Work request:
Copy each line of the records below that has "affinity" in it.

[Source data]

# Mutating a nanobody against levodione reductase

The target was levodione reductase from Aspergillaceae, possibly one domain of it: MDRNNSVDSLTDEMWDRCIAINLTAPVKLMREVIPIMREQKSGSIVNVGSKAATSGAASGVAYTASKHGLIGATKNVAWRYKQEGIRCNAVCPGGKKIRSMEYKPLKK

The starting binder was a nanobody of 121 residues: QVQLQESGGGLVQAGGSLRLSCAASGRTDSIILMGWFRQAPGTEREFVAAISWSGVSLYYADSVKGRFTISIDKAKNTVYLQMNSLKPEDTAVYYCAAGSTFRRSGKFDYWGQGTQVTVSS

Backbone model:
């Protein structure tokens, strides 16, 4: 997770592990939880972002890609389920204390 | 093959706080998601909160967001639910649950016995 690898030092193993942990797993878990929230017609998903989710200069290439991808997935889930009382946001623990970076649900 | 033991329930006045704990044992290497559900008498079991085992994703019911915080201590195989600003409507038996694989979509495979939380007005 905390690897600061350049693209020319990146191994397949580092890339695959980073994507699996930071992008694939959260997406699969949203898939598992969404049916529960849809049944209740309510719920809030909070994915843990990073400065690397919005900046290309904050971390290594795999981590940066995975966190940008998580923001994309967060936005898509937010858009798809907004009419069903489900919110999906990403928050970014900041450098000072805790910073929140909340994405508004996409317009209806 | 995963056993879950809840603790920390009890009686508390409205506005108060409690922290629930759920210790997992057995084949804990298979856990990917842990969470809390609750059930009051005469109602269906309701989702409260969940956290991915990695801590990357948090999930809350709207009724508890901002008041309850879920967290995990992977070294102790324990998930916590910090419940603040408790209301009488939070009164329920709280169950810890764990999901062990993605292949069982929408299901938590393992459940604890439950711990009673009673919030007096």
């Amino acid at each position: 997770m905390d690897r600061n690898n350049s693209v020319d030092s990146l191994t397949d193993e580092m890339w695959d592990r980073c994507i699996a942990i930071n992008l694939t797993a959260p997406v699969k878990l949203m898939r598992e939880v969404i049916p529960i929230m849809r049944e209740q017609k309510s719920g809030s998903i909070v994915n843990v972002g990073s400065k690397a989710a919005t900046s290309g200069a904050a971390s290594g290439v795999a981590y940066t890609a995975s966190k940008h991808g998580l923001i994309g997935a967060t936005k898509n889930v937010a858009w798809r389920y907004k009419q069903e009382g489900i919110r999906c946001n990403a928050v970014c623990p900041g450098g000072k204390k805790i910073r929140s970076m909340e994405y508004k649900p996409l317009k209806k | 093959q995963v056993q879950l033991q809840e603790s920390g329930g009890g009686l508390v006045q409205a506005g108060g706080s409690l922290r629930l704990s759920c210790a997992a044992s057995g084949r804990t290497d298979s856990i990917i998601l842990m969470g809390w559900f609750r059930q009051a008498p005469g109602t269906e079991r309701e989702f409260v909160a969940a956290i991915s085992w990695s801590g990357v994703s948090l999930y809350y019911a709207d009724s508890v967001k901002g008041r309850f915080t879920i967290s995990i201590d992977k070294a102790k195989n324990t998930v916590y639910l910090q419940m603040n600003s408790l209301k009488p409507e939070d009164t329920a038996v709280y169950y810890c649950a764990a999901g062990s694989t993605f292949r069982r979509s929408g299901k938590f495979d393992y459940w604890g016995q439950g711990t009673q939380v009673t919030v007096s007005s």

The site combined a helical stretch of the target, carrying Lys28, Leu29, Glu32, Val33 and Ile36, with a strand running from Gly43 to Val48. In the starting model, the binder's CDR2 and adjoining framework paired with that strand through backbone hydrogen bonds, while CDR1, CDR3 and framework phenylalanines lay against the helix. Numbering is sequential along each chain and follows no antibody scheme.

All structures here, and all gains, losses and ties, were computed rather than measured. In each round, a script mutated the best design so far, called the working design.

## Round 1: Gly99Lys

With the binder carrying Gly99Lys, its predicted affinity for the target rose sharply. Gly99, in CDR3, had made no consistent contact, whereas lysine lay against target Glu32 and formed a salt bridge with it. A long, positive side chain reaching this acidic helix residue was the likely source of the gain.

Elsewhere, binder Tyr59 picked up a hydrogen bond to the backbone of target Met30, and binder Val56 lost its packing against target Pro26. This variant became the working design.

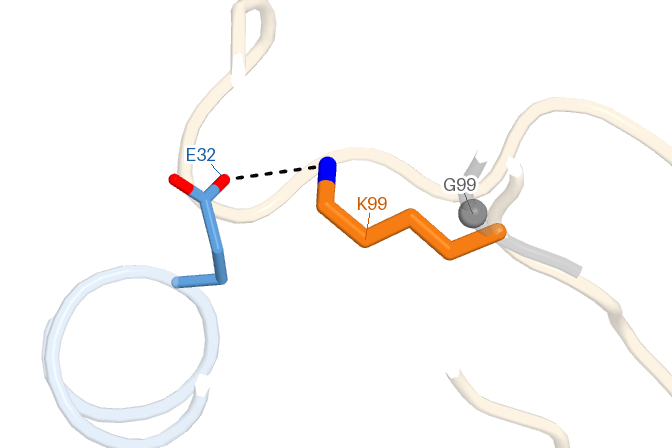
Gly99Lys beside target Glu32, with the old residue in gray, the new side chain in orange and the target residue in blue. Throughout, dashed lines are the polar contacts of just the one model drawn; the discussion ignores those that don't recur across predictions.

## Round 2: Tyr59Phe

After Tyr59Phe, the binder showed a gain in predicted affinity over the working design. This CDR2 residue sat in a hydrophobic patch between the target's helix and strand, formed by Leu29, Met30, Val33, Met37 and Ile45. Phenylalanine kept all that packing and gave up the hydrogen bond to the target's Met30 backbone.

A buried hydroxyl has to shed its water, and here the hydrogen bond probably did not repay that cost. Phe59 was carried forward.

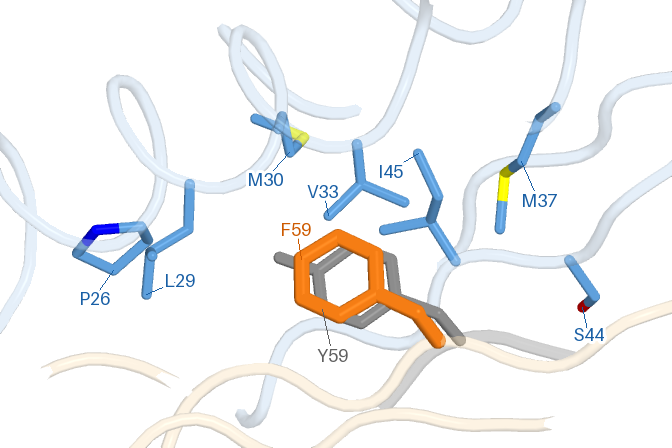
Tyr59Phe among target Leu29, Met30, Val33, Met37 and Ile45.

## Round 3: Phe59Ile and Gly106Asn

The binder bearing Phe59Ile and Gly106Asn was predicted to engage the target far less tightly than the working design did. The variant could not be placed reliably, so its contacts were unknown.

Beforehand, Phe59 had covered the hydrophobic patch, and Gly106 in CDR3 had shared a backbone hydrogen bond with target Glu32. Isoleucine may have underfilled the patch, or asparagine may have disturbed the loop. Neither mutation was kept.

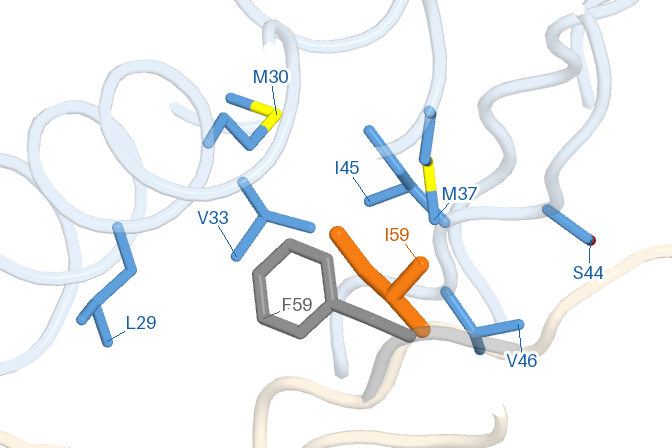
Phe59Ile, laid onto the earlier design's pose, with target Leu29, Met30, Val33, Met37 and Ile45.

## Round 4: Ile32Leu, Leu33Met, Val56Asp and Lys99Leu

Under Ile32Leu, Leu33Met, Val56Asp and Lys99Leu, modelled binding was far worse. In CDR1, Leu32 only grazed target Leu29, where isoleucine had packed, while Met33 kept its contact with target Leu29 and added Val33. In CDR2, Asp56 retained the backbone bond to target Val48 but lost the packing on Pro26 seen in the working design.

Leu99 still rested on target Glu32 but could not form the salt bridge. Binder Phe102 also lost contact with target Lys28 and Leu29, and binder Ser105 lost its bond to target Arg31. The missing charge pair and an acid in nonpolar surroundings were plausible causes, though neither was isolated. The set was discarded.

Solution for this exercise:
With the binder carrying Gly99Lys, its predicted affinity for the target rose sharply. Gly99, in CDR3, had made no consistent contact, whereas lysine lay against target Glu32 and formed a salt bridge with it. A long, positive side chain reaching this acidic helix residue was the likely source of the gain.
After Tyr59Phe, the binder showed a gain in predicted affinity over the working design. This CDR2 residue sat in a hydrophobic patch between the target's helix and strand, formed by Leu29, Met30, Val33, Met37 and Ile45. Phenylalanine kept all that packing and gave up the hydrogen bond to the target's Met30 backbone.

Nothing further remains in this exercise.